Let a discrete r.v be denoted $X_1,..,X_n$ denote the birthdays of $n$ people in a room. Assume that $X_1,..,X_n$ are mutually independent and that $X_i$ is a distribution such that $X_i \sim U(\left \{ 1,2,...,365 \right \})$ for all $i \in {(\left \{ 1,...,n\right \}}$.
- Find and write out the pmf $p_i: \mathbb{R} \rightarrow \mathbb{R}$ for the r.v $X_i$.
- Find the joint pmf $p:\mathbb{R}^n \rightarrow \mathbb{R}$ for the vector $(X_1,..,X_n)$ and show that it is a valid joint pmf.
My try
First: The pmf would just be the pmf of a uniformal distribution.
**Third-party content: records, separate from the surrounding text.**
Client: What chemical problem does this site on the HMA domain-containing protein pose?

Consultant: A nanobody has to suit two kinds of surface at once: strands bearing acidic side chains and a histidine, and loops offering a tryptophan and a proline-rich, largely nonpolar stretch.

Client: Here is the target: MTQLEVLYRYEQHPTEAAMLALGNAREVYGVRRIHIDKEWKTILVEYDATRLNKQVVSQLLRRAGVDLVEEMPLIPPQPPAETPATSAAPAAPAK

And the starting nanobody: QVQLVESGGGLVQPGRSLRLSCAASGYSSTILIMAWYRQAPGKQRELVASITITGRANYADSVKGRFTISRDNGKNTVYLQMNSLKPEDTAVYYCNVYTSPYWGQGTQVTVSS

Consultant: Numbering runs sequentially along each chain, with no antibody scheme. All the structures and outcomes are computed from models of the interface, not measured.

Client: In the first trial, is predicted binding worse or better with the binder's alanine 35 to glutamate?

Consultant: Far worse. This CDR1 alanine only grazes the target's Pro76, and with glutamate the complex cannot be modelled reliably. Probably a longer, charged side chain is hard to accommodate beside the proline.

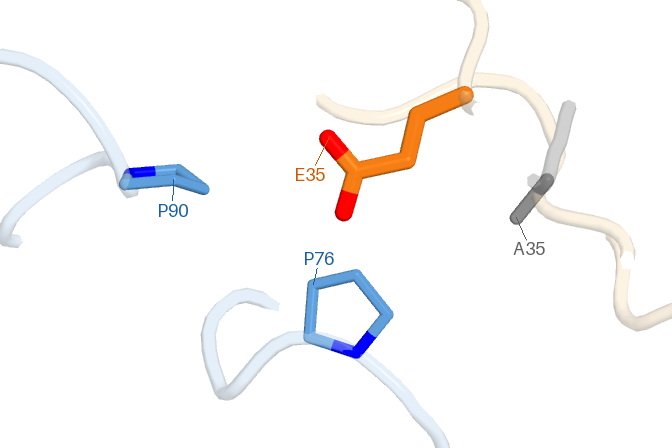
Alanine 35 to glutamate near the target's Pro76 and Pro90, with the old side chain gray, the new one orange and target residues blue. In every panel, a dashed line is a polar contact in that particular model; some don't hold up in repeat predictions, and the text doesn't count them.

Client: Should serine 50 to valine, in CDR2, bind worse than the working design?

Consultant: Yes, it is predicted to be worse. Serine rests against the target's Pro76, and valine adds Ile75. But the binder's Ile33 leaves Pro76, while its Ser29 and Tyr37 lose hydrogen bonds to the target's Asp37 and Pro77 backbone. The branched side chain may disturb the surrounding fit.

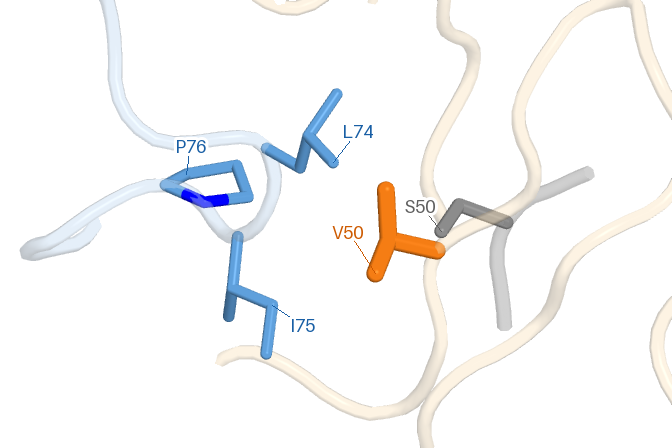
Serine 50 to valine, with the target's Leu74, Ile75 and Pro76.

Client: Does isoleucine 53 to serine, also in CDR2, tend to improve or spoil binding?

That would mean that $p_i(x)={x_i}^{-1}$ for the $x=1,...,n$. (Now the notation is weird for me as it is for the $i$'th $X_i$). (I know that $p_i: \mathbb{R} \rightarrow \mathbb{R}$)
Second: I know that for it to be a valid pmf the total probability has to sum up to $1$. The joint pmf should be denoted as $p_{X_1,...,X_n}(x_1,...,X_n):=P(X_1=x_1,...,X_n=x_n)$ but no idea on how to write this out from my results. Wouldnt I just have to replace $x_i$ with $1/365$? (I know that $p_i: \mathbb{R}^n \rightarrow \mathbb{R}$)
The first question is easier than you think: each day is equally likely and there are $365$ possibilities so $p_i(x)=\frac1{365}$ for $x \in \{1,2,3,\ldots,365\}$ and $0$ otherwise
Since the birthdays are independent you have $p(\mathbf{x}) $ $=p(x_1,x_2,\ldots,x_n) $ $= \mathbb P(X_1=x_1,X_2=x_2,\ldots,X_n=x_n) $ $= \mathbb P(X_1=x_1)\mathbb P(X_2=x_2)\cdots\mathbb P(X_n=x_n) $ $= p_1(x_1)p_1(x_2)\cdots p_n(x_n)$. This will be $\frac{1}{365^n}$ when all of the $x_i \in \{1,2,3,\ldots,365\}$ i.e. when $\mathbf{x}\in \{1,2,3,\ldots,365\}^n$, and $0$ otherwise. You can easily check that it adds up to $1$.